Iain Robertson, Manager and Station Watch Commander, Winchcombe Fire and Rescue, managed to fit in a chat to our new Winchcombe U3A monthly meeting in August – in his very busy schedule!
So, I thought, this is one of the people who look after us. The people who run towards when most of us will aim to run away from some of the terrible things we see in the news.
The Winchcombe Area U3A members were ready to learn more from Iain , Incident Commander in Winchcombe.
(As ever, there were loads of particular sayings and acronyms that all professions have. If you attended, you may notice that I have mis-noted some. Iain, if so, I apologise…)
“We risk our lives to save save-able lives and save-able property”.
OK – our attention was most certainly grabbed. We wanted to know more. Why add “rescue” to the title? Part time firefighters? So, just volunteers, and amateur? I wasn’t brave enough to ask these as questions, you understand, but I think similar thoughts might have passed through the minds of other audience members.
It used to be The Fire Brigade. Remit is now much wider. Fire calls have dropped 63% in 5 years. Road traffic accidents continue to increase. Flooding rescues and fixing still continue to escalate.

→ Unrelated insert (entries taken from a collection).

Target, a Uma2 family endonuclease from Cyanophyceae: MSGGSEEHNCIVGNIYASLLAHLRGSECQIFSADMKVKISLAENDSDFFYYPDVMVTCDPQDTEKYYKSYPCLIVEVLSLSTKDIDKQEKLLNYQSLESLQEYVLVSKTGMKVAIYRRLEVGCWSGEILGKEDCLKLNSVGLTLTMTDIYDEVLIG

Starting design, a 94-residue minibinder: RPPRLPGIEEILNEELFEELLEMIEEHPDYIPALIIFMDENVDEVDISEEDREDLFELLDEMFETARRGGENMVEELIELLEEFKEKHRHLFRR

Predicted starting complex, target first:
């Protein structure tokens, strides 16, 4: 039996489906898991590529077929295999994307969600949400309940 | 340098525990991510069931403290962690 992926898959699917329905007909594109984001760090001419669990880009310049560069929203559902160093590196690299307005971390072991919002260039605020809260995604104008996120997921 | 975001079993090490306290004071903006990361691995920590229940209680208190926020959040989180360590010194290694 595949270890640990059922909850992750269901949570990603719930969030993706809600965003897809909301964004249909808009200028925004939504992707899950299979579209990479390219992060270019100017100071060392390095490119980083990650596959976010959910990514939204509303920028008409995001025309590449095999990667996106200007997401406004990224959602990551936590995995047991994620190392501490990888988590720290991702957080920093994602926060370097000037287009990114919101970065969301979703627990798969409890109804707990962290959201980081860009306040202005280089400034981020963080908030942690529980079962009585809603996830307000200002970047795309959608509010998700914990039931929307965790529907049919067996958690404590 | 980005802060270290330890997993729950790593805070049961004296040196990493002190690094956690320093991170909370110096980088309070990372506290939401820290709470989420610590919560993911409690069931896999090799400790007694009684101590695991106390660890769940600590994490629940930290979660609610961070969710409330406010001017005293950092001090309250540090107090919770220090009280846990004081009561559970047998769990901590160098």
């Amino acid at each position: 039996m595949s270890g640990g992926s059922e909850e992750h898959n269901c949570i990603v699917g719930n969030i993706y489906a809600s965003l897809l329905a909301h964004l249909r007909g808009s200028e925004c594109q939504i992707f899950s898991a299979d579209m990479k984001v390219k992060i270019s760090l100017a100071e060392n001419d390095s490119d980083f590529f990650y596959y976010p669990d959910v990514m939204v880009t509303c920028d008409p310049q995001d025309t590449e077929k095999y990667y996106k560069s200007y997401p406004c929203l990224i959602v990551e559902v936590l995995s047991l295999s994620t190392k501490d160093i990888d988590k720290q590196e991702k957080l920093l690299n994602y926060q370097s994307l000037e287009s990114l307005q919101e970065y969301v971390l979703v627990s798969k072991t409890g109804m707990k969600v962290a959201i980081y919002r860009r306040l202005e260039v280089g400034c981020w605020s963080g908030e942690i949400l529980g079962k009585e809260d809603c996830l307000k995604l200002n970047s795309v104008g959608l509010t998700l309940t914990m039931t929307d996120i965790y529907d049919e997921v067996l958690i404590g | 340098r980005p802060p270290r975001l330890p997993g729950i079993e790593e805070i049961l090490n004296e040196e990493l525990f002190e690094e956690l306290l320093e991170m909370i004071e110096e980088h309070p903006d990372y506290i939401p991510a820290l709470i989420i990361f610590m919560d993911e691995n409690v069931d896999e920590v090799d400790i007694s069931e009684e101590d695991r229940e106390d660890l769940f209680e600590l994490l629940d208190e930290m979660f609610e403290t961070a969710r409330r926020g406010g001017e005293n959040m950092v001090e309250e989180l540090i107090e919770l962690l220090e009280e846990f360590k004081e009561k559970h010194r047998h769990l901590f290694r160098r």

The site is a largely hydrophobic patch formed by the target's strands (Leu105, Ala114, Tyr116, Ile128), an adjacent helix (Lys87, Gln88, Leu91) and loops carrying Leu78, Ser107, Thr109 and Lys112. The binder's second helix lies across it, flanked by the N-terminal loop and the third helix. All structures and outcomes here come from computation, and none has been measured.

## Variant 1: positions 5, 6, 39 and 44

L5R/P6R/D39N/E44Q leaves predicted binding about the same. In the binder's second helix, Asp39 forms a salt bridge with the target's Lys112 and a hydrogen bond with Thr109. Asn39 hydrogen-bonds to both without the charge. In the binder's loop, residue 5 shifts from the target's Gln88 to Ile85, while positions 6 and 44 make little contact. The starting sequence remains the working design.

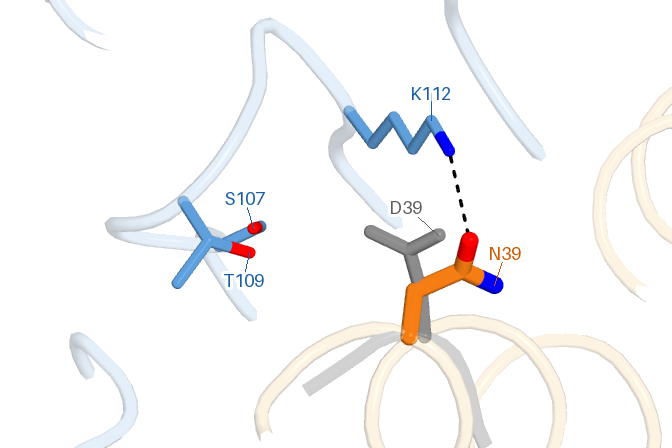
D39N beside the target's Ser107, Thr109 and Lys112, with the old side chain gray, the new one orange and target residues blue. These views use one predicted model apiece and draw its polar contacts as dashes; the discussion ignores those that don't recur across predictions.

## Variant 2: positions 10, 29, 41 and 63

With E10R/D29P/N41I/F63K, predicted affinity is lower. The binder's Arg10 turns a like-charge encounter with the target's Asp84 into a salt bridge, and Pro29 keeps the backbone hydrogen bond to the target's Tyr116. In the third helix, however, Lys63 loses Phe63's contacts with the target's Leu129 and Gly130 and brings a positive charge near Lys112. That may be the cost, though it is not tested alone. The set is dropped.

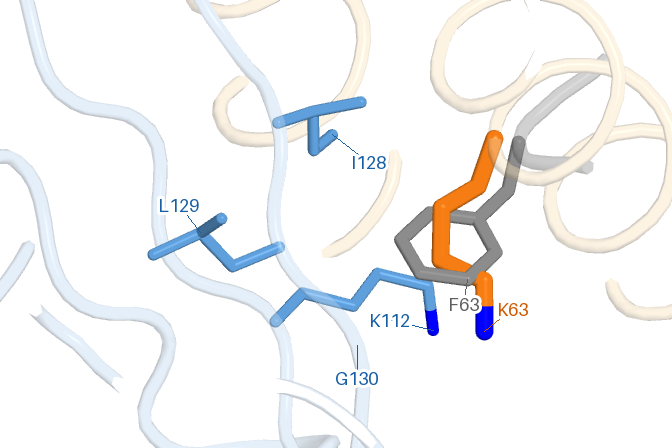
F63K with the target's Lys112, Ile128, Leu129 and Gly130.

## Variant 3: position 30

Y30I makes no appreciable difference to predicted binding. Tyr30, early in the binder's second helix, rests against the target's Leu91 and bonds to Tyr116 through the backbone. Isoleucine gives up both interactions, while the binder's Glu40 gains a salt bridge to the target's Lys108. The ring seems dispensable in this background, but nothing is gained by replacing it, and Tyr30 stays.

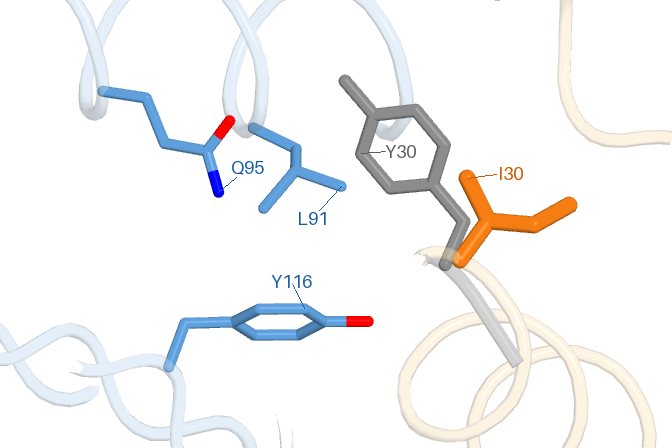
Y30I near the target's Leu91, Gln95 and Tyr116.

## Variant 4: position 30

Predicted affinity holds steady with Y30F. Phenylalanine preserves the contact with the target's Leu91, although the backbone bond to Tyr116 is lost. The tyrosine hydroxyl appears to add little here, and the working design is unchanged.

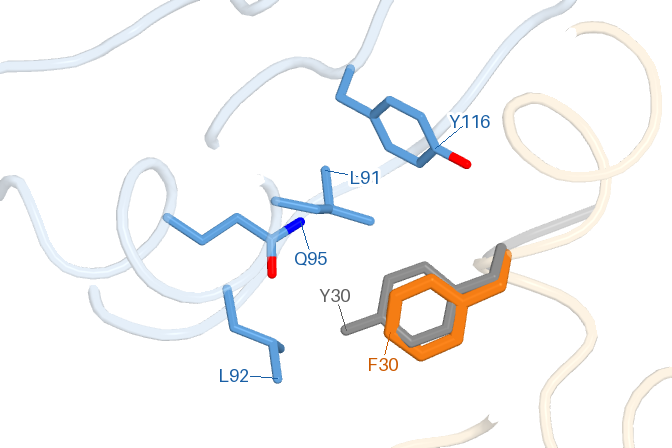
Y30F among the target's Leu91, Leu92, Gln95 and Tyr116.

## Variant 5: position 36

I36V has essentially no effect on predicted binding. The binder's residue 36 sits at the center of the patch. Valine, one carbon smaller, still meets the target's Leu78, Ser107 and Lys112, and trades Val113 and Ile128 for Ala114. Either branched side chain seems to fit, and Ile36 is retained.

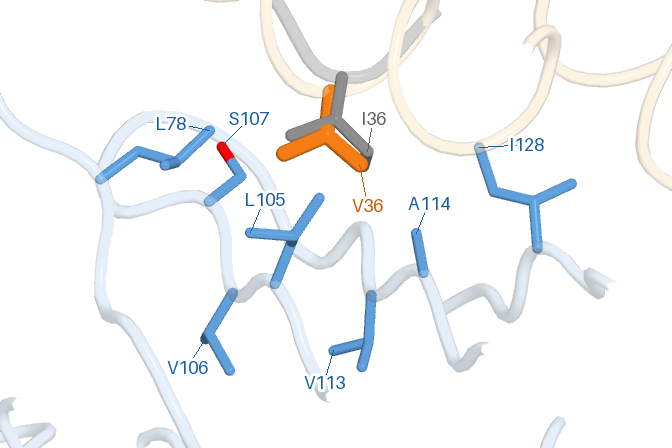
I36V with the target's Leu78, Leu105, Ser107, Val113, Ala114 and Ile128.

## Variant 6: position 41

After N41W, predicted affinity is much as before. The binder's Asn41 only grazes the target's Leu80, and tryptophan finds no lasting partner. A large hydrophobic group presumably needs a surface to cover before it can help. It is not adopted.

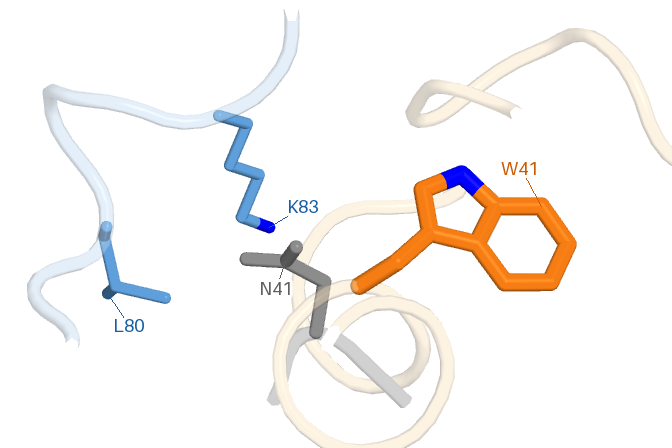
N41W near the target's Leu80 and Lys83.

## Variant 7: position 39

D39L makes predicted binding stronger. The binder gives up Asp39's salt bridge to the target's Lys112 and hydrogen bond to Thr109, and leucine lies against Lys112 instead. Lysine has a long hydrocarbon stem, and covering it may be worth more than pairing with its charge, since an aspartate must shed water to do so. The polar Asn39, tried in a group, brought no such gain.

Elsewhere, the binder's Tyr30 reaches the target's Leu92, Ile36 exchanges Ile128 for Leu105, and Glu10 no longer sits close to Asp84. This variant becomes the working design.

Nowadays, the Retained Duty system Firefighters tend to be more rounded in their skill sets. They have to do the firefighting, of course, but there are presentation skill needs, social work style inputs at safe and well visits to the vulnerable and socially isolated, defibrillator use, and more. There seems to be much more emphasis on prevention and protection as in fixing an incident.
The trainees have exactly the same training as full time fire fighters. 3 to 4 years. Then exams. Practical stuff after that, like use of breathing equipment, how fires develop, and a full day long assessment. And they have a day job too.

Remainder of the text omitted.